Segment Start: Material provided

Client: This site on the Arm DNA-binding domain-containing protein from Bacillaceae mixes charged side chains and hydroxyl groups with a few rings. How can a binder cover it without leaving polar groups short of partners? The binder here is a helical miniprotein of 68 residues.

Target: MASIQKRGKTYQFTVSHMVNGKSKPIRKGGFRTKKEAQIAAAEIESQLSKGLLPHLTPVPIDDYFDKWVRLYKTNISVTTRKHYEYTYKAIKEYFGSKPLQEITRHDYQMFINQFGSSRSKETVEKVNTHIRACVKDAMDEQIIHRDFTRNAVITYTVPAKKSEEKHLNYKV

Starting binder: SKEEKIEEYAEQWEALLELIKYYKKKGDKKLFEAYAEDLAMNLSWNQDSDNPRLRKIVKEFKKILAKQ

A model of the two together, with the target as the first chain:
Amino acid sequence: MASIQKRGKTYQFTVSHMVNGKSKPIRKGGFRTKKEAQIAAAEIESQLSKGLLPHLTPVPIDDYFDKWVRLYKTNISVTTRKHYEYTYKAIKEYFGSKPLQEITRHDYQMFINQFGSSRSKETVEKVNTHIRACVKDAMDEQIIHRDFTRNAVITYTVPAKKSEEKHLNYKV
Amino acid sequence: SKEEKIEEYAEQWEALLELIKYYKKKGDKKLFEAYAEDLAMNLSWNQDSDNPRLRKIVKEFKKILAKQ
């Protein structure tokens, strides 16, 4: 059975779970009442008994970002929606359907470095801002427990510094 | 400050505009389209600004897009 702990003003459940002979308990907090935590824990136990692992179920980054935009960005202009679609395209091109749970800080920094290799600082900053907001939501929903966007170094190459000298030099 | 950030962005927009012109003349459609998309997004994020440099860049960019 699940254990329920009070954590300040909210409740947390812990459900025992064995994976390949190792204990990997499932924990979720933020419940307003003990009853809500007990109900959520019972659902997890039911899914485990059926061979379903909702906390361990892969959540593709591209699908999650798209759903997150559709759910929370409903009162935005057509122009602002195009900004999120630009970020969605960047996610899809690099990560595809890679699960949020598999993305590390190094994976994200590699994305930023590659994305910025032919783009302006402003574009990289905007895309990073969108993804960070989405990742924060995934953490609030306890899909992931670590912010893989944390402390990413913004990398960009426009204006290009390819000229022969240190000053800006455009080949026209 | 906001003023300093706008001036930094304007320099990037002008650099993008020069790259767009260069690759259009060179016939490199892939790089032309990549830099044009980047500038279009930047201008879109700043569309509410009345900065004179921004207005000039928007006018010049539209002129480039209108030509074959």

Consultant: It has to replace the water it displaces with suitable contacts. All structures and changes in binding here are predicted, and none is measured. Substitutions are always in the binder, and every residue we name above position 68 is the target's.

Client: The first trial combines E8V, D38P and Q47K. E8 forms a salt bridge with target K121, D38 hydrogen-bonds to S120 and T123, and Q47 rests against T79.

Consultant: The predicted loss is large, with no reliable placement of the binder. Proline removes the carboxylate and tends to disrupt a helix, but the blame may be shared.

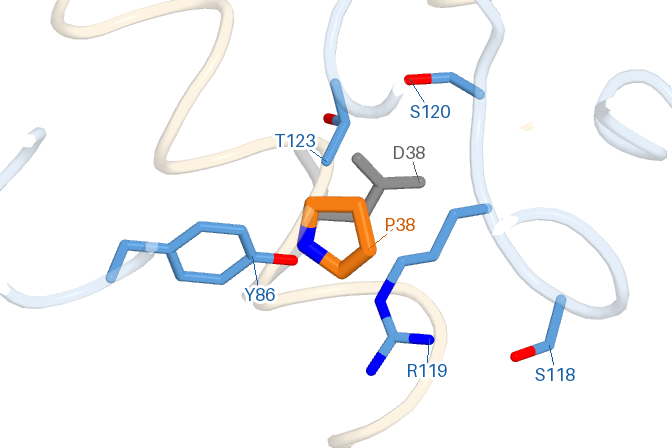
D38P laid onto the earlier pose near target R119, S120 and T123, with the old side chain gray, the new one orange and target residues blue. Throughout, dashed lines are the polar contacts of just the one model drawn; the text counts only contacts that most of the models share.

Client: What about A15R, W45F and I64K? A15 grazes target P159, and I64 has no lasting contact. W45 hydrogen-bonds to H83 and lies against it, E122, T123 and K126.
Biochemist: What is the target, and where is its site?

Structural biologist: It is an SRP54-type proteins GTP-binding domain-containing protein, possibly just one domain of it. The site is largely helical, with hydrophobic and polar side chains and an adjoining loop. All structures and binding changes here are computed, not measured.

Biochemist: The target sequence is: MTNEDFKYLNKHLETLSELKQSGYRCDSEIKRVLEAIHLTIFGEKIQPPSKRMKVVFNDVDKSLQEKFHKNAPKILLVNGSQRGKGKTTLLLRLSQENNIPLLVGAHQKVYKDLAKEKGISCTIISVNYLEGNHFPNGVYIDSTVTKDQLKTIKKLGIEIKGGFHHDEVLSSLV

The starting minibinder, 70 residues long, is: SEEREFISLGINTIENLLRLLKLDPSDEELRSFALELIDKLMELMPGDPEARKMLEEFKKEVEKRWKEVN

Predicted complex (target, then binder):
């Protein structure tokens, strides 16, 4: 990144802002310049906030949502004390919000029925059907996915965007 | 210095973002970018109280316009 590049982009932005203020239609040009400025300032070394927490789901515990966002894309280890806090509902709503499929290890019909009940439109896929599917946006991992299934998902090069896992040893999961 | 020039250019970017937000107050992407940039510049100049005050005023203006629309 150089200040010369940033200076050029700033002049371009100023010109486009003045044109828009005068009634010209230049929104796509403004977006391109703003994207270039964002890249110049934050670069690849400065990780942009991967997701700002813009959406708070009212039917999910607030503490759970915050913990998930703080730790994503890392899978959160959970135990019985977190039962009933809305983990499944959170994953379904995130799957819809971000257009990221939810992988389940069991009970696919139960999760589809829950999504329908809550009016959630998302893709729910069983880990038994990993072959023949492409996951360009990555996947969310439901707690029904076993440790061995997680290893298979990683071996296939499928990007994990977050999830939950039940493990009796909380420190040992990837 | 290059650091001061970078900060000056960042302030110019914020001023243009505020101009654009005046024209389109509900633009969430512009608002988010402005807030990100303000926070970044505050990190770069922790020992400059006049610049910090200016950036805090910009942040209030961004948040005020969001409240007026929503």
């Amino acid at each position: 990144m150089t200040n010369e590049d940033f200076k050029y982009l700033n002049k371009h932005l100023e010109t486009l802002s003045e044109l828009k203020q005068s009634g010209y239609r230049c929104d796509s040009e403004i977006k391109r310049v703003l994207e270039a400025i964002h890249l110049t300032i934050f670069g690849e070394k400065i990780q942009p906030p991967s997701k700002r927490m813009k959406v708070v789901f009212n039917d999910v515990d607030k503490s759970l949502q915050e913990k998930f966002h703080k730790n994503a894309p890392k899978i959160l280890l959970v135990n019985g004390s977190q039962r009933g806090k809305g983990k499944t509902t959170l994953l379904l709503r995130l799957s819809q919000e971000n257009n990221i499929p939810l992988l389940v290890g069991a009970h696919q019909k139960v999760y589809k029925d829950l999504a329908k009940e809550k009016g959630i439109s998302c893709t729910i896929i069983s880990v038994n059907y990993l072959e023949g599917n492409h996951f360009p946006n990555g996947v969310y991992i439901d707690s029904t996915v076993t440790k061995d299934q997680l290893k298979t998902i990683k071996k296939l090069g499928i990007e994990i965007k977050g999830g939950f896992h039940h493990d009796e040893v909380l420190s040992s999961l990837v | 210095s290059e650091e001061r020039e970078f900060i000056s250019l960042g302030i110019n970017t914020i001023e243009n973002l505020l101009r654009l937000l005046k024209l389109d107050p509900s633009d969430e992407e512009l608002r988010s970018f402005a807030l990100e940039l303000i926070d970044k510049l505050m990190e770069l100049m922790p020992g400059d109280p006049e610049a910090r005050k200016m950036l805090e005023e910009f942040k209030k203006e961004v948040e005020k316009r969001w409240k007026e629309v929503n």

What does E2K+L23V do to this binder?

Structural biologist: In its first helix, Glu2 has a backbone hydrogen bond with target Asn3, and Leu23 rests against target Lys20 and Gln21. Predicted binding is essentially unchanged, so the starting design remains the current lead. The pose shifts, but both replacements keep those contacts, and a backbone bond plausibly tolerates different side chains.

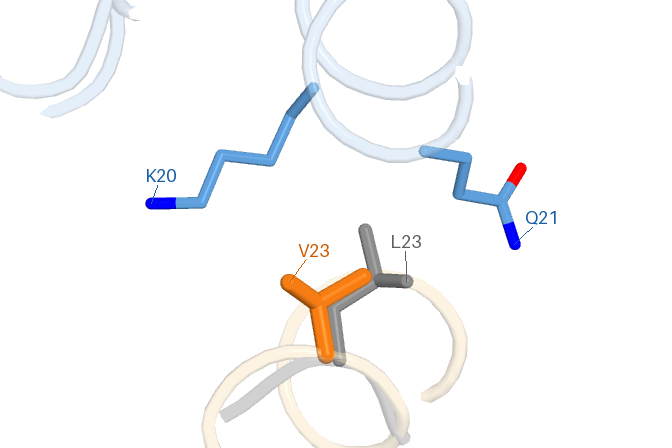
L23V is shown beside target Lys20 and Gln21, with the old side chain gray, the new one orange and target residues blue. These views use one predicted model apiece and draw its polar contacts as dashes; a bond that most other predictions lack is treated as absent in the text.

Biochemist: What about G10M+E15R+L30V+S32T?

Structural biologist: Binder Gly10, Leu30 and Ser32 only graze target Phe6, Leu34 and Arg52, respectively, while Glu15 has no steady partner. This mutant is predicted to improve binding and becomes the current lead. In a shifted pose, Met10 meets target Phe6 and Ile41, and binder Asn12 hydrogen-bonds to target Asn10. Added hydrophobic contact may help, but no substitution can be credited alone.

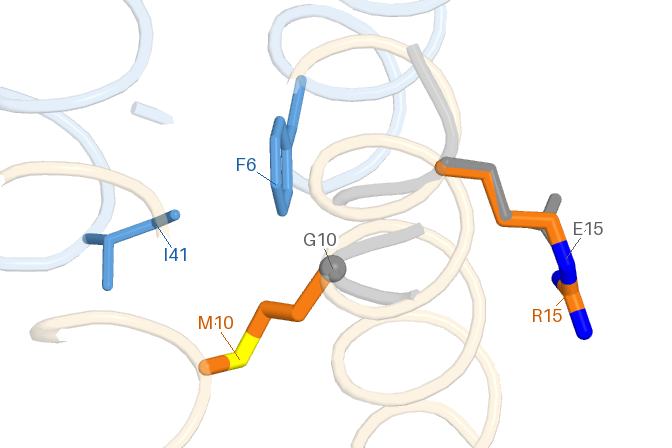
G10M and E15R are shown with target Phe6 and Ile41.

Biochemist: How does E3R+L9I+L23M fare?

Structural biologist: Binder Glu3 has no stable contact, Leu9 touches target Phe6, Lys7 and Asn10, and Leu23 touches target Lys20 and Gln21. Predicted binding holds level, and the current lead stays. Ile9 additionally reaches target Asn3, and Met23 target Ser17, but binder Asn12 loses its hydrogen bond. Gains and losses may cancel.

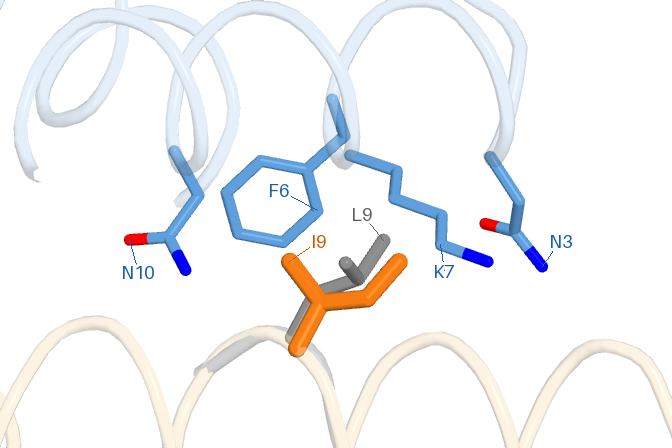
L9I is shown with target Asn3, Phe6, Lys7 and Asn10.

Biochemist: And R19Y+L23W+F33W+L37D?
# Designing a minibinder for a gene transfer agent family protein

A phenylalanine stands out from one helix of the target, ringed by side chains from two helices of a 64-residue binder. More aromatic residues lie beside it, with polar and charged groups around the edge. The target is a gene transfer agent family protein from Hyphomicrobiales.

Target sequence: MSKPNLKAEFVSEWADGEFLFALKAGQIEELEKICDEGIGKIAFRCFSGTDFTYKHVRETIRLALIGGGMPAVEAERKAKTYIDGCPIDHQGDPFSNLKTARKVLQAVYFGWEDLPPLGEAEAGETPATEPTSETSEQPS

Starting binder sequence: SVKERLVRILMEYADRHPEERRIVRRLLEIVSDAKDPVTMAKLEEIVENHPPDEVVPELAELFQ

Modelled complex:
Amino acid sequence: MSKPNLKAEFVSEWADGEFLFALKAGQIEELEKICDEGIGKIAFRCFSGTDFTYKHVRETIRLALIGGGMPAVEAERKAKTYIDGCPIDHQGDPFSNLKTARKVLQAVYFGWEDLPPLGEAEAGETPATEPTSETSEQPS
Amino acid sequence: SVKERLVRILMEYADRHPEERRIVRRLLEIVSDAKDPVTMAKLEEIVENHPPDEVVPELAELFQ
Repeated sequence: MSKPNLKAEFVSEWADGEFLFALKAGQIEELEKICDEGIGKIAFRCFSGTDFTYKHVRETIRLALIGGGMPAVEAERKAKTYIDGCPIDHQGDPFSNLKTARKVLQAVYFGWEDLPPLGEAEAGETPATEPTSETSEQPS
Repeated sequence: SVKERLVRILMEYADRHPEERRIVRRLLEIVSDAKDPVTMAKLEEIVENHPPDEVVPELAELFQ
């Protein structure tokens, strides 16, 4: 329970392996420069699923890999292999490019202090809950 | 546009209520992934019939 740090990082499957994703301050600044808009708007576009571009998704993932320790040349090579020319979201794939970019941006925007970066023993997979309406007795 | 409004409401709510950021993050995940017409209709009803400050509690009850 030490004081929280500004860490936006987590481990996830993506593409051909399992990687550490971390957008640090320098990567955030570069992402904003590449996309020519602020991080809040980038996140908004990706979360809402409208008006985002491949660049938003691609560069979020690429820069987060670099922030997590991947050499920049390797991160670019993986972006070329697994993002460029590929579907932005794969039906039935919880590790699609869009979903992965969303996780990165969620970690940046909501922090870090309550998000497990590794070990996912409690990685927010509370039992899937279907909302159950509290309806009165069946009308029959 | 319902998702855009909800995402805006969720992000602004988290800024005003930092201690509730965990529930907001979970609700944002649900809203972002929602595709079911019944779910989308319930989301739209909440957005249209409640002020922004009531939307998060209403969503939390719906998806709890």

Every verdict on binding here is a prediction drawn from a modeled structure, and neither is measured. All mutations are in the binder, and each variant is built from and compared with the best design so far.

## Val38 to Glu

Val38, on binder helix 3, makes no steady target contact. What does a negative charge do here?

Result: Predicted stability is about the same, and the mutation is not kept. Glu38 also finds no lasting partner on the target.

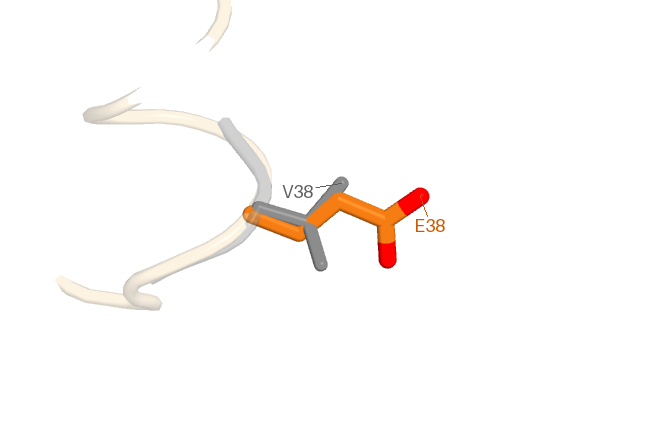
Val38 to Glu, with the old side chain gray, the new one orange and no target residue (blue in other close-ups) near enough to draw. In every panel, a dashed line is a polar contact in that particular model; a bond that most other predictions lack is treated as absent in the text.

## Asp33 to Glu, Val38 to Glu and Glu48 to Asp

Segment End: Material provided

● **Problem description**
Return the span of lines in the data above that opens at the line with "The starting minibinder, 70" and closes at the line with "Predicted complex (target, then", exactly, ends included, nothing else.

● **Solution**
The starting minibinder, 70 residues long, is: SEEREFISLGINTIENLLRLLKLDPSDEELRSFALELIDKLMELMPGDPEARKMLEEFKKEVEKRWKEVN

Predicted complex (target, then binder):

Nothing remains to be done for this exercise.